Given the size and circumstances surrounding these investments, the Division utilized provisions specified under N.J.A.C. 17:16-69.9(a)(3) and funded these investments in October, 2008. Pursuant to the Council’s procedures, this memorandum is for informational purposes only.

As you may recall, the Division presented a proposed $100 million investment in Canyon Special Opportunities Fund and a $100 million investment in GoldenTree Credit Opportunities Fund at the Council’s September 2007 meeting. These investments were part of a broader strategy to invest in bank loans made by commercial and investment banks to help finance corporate acquisitions and for other corporate needs. Because of the dislocations in the credit markets that began with subprime mortgages in July 2007 and eventually spread to the bank loan and the high yield market, bank loans traded at significant discounts to par value. These loans offered attractive yields relative to other fixed income instruments and are in the top part of the capital structure offering a higher degree of security than common stocks or most other forms of debt. A number of funds were created in the 2nd half of 2007 to take advantage of this opportunity.

In order to help finance the purchase of these bank loans, Canyon and GoldenTree utilized modest amounts of leverage to enhance returns; Canyon used approximately 1x leverage and GoldenTree used less than 1.5x leverage. The Funds’ use of leverage combined with the unprecedented fall in bank loan prices, created a need for additional investor capital to meet loan facility margin requirements. The alternative would have been for the funds to sell a portion of these loans at artificially depressed levels, an option we did not believe was prudent. In order to reduce leverage and avoid the forced selling of investments at distressed prices, both general partners chose to recapitalize their existing funds with additional capital. They plan to use the additional capital to reduce their leverage, meet margin calls and create a significant cushion in their respective financing facilities.

Canyon requested that investors in Canyon Special Opportunities Fund invest an additional 33% of each investor’s original investment with the goal of raising $226 million. Given that all investors were not able to participate, Canyon offered investors the opportunity to invest more than their 33% pro-rata share, and New Jersey invested $49.5 million.
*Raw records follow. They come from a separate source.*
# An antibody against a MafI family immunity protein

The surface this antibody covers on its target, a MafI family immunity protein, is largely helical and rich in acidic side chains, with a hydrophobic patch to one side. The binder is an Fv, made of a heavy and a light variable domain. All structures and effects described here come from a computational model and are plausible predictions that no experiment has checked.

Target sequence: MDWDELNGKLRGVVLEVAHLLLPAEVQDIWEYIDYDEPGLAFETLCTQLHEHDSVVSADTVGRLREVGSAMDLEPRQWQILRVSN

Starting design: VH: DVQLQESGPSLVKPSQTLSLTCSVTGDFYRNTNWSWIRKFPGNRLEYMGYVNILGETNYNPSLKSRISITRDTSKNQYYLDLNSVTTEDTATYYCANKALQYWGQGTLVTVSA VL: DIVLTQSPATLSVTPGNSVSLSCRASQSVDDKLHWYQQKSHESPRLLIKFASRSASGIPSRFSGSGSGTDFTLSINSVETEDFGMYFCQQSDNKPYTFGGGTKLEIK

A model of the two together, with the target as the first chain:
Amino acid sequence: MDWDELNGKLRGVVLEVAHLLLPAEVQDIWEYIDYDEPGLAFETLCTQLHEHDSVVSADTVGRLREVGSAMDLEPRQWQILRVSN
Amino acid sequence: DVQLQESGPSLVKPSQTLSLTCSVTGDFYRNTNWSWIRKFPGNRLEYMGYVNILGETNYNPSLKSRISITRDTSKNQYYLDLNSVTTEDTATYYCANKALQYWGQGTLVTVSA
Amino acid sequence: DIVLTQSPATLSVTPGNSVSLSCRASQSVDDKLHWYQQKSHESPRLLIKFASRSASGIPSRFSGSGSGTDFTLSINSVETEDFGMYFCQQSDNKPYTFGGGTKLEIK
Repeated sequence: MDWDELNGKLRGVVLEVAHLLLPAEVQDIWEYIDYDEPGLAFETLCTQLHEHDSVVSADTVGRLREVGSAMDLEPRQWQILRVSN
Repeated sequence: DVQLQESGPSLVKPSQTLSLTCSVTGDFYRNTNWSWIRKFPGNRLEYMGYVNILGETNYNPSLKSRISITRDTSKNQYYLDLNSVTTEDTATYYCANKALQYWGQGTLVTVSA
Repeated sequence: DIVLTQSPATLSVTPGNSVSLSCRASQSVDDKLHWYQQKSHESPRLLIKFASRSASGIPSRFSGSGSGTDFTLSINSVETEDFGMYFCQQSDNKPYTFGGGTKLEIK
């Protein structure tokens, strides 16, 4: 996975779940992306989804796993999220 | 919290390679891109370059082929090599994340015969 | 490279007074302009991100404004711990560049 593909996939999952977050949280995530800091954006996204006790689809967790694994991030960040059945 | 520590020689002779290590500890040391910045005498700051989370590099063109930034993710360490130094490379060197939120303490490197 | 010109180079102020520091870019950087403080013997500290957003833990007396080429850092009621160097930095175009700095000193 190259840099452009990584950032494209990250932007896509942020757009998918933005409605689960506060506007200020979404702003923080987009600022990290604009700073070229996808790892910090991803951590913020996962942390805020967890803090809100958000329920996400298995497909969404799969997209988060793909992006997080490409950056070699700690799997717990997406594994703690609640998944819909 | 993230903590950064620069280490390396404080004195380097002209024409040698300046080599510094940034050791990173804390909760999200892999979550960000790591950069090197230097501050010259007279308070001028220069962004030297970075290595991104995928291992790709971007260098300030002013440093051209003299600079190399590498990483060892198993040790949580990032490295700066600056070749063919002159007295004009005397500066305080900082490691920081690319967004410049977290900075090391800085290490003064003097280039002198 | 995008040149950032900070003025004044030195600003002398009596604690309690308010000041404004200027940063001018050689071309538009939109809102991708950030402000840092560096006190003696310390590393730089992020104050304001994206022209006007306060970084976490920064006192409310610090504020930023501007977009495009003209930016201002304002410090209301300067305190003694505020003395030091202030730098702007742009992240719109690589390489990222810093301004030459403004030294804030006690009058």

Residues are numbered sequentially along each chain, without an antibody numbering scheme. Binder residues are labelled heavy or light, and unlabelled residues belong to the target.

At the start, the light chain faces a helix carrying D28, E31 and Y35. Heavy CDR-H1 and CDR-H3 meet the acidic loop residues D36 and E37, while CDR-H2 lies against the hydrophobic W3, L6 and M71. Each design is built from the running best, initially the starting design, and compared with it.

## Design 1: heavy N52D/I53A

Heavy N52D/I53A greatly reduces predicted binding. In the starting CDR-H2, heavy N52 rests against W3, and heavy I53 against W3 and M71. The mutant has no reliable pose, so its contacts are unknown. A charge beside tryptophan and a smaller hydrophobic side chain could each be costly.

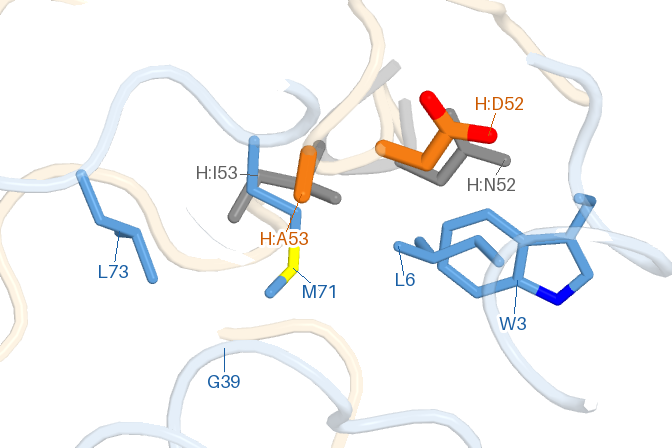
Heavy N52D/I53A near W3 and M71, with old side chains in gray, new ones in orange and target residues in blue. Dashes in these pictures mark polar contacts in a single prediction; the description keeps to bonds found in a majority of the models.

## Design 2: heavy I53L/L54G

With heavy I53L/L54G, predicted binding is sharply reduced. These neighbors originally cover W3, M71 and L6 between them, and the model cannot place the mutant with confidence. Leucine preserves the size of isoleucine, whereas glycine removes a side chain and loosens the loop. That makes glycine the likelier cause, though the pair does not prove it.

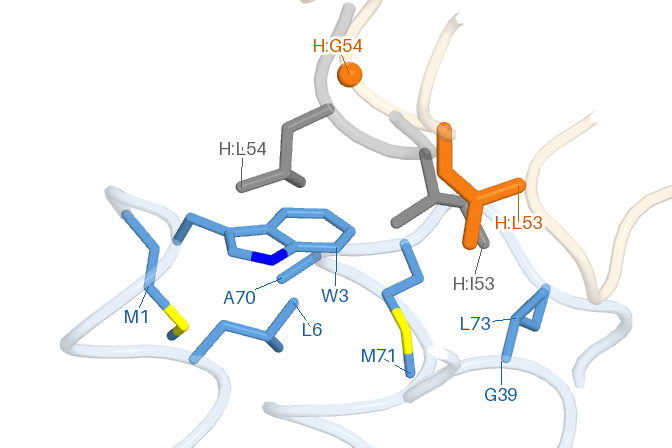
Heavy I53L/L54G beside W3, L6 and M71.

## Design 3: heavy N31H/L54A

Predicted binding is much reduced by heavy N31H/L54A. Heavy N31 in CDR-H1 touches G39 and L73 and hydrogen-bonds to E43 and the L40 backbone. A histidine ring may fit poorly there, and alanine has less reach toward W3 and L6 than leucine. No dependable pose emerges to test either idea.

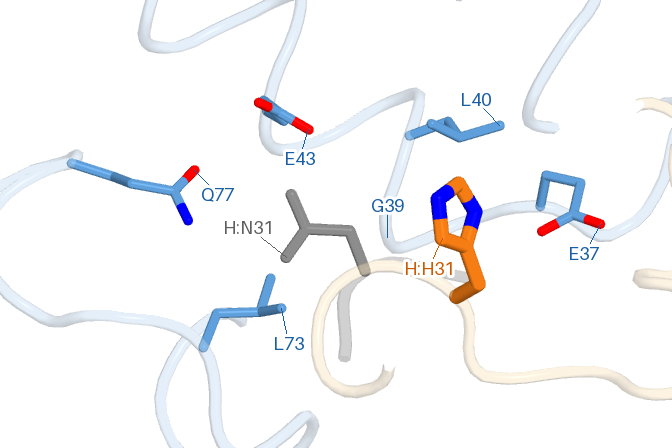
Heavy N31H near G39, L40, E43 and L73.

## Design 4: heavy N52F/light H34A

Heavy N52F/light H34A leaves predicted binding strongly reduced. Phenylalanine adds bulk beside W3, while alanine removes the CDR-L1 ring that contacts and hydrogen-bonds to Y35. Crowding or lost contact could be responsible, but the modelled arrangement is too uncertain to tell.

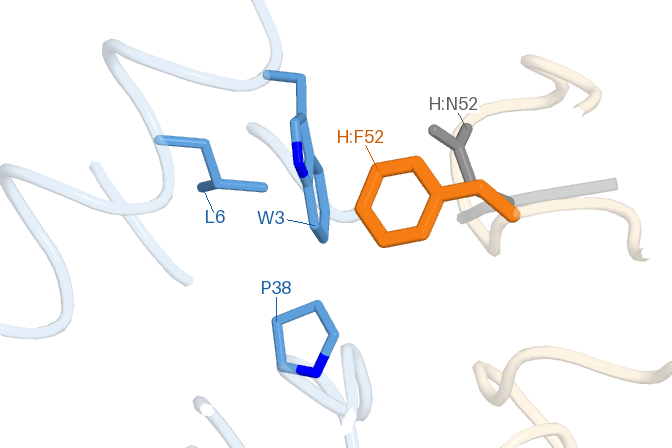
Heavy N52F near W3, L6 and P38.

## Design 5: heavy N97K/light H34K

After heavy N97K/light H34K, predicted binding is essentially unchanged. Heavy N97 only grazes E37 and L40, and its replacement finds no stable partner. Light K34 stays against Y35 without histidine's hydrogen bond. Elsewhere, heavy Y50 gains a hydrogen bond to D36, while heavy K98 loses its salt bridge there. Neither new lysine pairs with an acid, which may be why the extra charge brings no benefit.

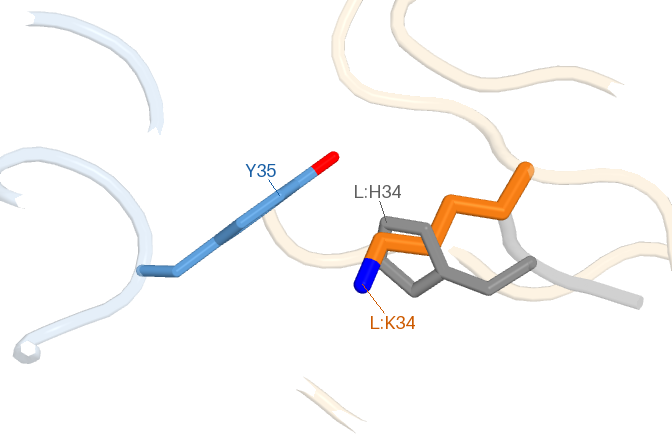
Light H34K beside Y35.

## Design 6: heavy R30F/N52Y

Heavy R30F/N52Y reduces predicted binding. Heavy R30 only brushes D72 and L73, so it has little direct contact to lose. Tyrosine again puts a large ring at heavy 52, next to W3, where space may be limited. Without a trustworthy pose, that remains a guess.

The new investment is structured as preferred equity providing priority status for redemptions and with no management or performance fees.

GoldenTree requested that investors in GoldenTree Credit Opportunities Fund invest additional capital in the newly created Share Class D, and we chose to invest $49.5 million as well. For investors that chose to participate, the original and additional investments are now in Share Class D. This share class is structured so that investors will pay no management fee on both the prior and new investments. Additionally, no incentive fees will be charged on the entire investment unless and until the fund achieves a cumulative return of 30%. The lock-up period was also reduced to a one year.

An informational written due diligence report for these investments was sent to each member of the Investment Policy Committee of the Council on November 7, 2008, and these investments were discussed during the Committee’s November 12, 2008 meeting. In addition to the formal due diligence report, all other information obtained by the Division on these investments was made available to the Investment Policy Committee.

We have worked with representatives of the Division of Law and outside counsel to review and negotiate specific terms of the legal documents to govern each investment. In addition, each proposed investment has complied with the Council’s “pay to play” regulation (N.J.A.C. 17:16-4).